Fortunately both in the US and in England and many other nations people holding important positions voiced their criticism of the Pakistani barbarism. Some also e.g. Ted Kennedy visited refugee camps in West Bengal. The world first woke up to the grim tragedy by the reports of Anthony Mascarenhas, a reporter of a Pakistani news paper who was horrified to see first hand the unfolding tragedy and later wrote a book Bangladesh: A Legacy of Blood. In an article Aasha Khosla writes that Pijnacker Hordijk, representative of the United Nations High Commissioner for Refugees (UNHCR) in India, was the first to raise an alarm over an impending humanitarian crisis in India on account of the military action in East Pakistan. On March 29, 1971, he sent a message to the UNHCR headquarters in Geneva.

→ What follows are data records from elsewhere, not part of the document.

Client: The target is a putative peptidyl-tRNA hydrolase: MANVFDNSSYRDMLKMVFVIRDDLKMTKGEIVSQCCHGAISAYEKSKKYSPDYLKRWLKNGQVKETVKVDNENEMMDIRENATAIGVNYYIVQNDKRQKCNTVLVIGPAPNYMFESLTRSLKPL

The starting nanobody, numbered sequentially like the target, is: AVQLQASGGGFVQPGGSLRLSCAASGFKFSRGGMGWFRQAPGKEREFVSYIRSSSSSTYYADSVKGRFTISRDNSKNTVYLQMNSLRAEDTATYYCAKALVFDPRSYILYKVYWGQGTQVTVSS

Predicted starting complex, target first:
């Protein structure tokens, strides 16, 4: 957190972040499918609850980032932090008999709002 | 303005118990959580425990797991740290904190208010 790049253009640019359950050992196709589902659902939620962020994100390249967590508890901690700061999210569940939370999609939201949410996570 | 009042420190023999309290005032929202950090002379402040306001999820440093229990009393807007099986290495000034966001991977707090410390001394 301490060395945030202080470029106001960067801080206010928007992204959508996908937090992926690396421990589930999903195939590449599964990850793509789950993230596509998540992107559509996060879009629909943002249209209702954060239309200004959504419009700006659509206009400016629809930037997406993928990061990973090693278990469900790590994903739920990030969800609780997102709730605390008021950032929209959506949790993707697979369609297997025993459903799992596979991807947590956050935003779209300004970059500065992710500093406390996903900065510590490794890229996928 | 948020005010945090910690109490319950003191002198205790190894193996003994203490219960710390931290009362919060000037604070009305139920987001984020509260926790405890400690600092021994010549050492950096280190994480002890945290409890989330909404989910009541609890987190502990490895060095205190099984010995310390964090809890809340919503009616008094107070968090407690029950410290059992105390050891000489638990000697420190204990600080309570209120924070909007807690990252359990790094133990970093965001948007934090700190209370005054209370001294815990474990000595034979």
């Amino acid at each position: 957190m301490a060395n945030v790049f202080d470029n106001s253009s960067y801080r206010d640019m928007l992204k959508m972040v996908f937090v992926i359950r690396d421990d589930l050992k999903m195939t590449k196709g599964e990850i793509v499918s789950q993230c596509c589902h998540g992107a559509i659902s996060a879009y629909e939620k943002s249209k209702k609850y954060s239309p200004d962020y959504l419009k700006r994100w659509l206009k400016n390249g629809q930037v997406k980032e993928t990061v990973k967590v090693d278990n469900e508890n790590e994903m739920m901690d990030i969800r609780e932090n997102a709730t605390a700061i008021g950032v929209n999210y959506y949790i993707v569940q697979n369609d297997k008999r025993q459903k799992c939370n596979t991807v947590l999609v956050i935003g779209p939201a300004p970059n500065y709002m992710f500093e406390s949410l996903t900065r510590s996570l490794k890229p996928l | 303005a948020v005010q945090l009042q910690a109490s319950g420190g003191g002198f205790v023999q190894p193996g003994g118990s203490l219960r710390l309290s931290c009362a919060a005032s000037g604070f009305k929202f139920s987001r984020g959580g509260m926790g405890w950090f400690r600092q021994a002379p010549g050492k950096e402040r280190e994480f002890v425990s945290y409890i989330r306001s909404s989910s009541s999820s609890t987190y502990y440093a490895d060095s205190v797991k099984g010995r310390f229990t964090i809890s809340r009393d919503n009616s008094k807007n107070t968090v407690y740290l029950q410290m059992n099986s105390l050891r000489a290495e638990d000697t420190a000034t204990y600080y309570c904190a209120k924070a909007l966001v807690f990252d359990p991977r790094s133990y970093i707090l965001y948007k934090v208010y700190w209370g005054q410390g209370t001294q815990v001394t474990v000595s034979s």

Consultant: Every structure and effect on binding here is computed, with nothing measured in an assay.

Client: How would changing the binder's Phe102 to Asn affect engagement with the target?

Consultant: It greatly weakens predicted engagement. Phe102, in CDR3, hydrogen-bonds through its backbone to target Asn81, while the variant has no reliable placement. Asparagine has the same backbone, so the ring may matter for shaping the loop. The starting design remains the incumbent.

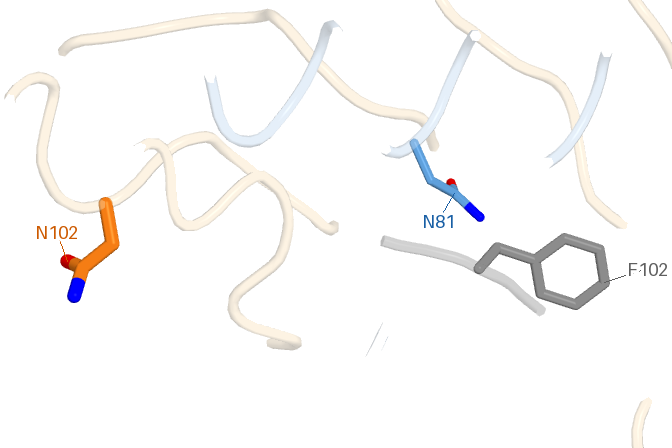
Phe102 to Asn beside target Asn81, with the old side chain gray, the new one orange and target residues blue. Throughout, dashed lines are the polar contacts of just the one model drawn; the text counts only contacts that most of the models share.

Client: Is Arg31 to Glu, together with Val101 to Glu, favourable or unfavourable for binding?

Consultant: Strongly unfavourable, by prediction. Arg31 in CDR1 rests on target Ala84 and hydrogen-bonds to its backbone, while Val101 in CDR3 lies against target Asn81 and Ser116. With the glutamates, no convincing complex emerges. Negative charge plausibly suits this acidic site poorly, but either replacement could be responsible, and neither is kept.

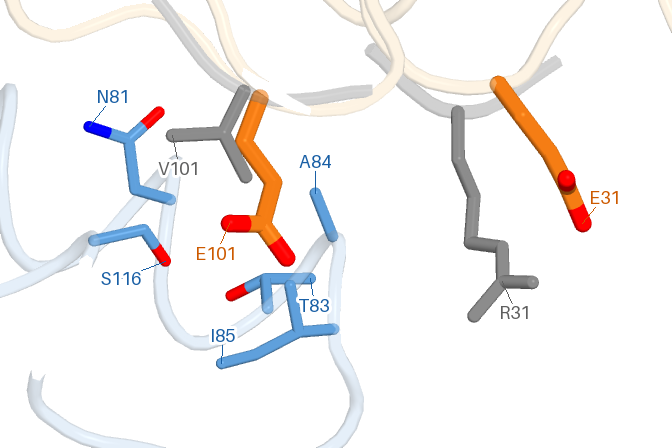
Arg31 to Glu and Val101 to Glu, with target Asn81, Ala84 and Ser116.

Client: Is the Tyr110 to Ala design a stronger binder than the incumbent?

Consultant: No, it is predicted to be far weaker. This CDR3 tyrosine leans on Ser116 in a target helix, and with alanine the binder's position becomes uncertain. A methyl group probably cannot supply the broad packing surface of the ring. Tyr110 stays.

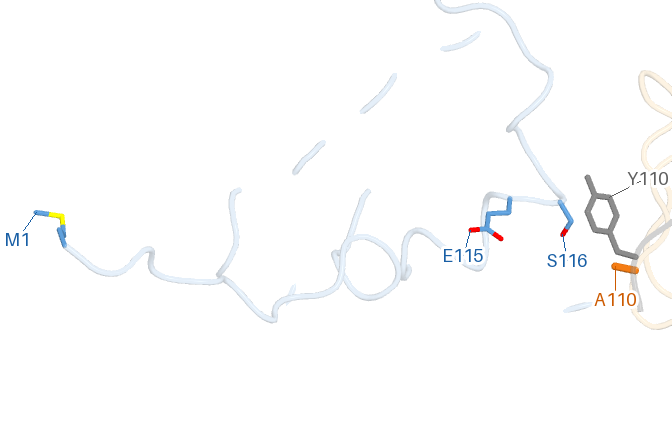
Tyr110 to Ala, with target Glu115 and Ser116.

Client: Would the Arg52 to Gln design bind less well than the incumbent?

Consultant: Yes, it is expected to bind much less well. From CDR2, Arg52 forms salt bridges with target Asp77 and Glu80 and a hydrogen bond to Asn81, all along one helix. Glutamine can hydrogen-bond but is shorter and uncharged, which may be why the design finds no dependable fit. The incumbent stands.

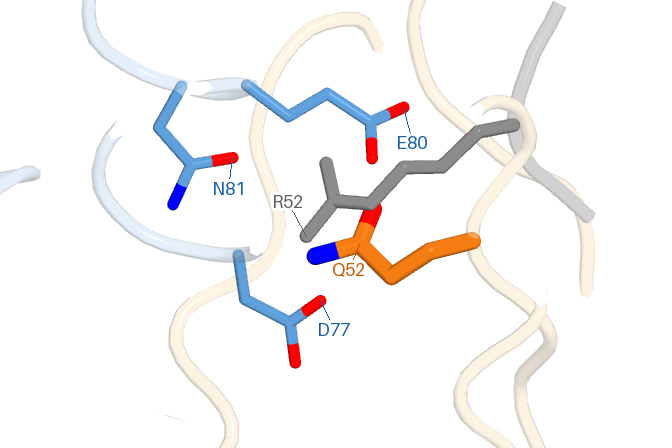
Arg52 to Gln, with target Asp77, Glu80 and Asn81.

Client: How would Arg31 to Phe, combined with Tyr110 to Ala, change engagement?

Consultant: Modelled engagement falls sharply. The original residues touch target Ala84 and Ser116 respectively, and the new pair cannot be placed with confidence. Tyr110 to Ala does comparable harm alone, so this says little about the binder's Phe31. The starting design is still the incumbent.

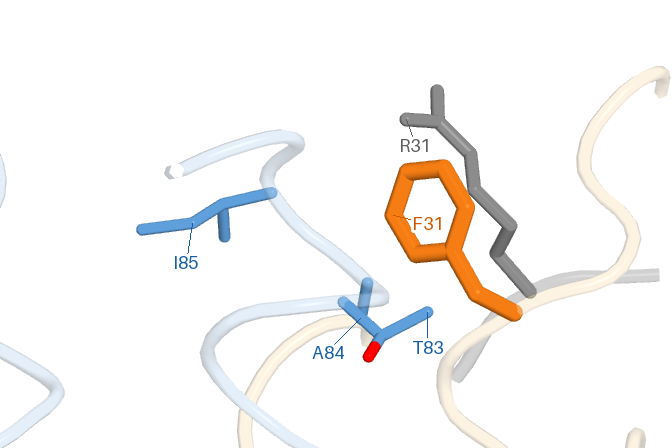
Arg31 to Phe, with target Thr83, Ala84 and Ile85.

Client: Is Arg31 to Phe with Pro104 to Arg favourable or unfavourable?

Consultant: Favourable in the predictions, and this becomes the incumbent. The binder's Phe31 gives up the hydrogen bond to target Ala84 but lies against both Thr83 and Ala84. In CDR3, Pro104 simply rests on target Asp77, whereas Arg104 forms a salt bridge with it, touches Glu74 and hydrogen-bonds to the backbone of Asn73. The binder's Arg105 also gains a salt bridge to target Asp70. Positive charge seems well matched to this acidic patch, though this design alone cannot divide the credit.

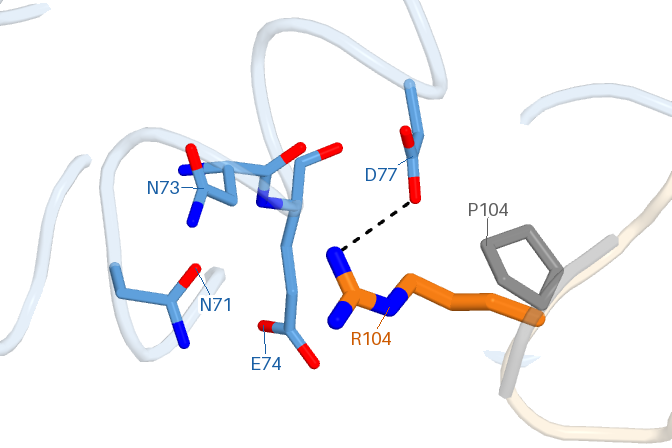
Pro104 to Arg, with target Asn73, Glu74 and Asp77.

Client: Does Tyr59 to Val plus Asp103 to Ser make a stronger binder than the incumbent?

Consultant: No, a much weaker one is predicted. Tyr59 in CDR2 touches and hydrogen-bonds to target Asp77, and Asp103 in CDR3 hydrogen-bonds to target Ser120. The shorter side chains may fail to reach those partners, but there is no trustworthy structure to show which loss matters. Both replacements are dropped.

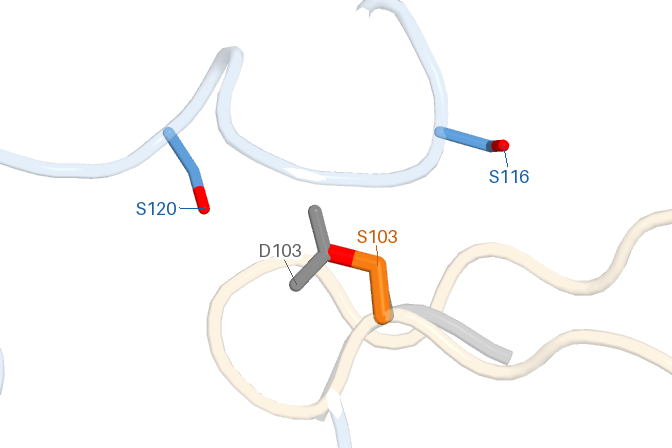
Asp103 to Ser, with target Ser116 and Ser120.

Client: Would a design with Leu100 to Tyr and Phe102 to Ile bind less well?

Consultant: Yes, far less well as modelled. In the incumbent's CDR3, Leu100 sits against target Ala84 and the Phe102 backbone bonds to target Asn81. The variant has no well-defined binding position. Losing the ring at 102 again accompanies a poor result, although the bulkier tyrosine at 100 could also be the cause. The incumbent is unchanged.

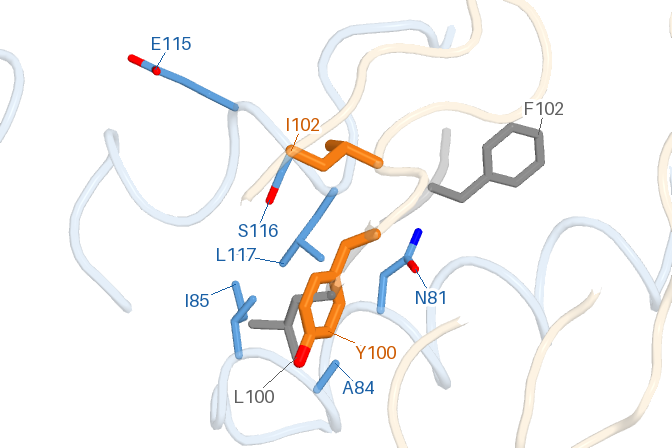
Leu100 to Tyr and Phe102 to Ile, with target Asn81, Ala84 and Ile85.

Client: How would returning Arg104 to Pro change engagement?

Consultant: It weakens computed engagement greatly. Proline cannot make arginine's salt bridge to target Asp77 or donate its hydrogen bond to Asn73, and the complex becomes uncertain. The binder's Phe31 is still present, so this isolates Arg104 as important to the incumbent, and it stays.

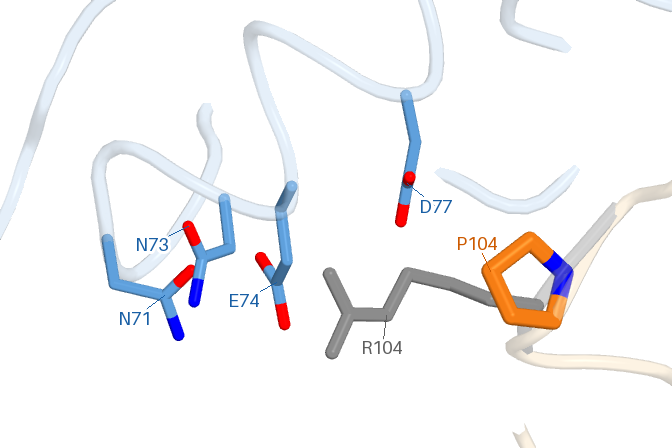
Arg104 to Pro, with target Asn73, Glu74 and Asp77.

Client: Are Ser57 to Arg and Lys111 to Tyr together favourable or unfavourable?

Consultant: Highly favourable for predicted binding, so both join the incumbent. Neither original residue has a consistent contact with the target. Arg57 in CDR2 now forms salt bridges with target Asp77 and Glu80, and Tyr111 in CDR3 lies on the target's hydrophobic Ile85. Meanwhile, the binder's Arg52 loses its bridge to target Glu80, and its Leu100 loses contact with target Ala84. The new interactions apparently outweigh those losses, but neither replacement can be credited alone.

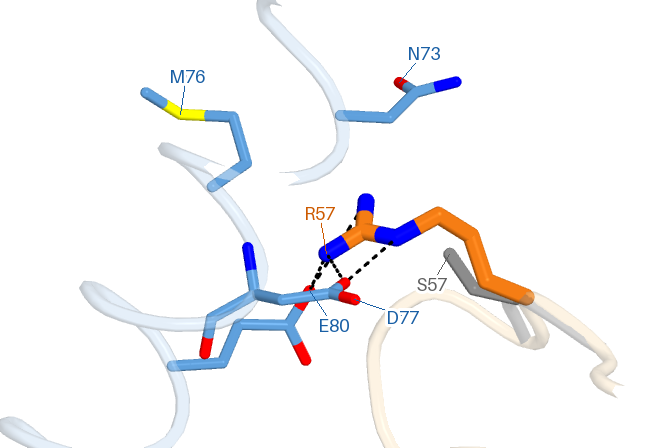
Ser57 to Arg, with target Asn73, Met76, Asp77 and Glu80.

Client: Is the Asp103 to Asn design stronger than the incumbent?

As per the UNHCR ‘The State of the World Refugees-2000’ report, Hordijk told the world body that within a month, nearly one million refugees had entered India, fleeing the military repression in East Pakistan. “By the end of May, the average daily influx into India was over 100,000 and had reached a total of almost four million,” the report says. Indian official reports put the daily arrivals at about 10,000-50,000 refugees.
Pushpesh Pant, historian and author, says that in 1971 India’s economy was at the verge of collapse due to the burden of the refugees. “In particular, the state of West Bengal, which had received the largest chunk of refugees, was under tremendous pressure.”
The government had to issue a special postal stamp to raise funds for the refugees. Pant, who was teaching in the Delhi university then, remembers how people called conjunctivitis the Bangladeshi eye disease, as it was first spotted in a refugee camp. “However, despite this and other social tensions, there was huge sympathy and goodwill for the refugees across India,” he recalls.
Bangladesh recognises that Indira Gandhi’s repeated remark that “the refugees would be sent back to their homes” had contributed immensely to the consolidation of Bangladesh nationalism and become a rallying point for the nascent nation that was to emerge soon.
In conclusion as it is undeniable that the Bangladesh war of liberation was fought under the leadership of the Father of the Nation Bangabandhu Sheikh Mujibur Rahman it is equally undeniable that the untiring efforts of then Prime Minister Mrs Indira Gandhi brought the liberation to a quick end. India, therefore, has a particular responsibility that Bangladesh does not feel to be placed in a position of choice between India and China.
(The writer is a former Ambassador and Secretary in Bangladesh.)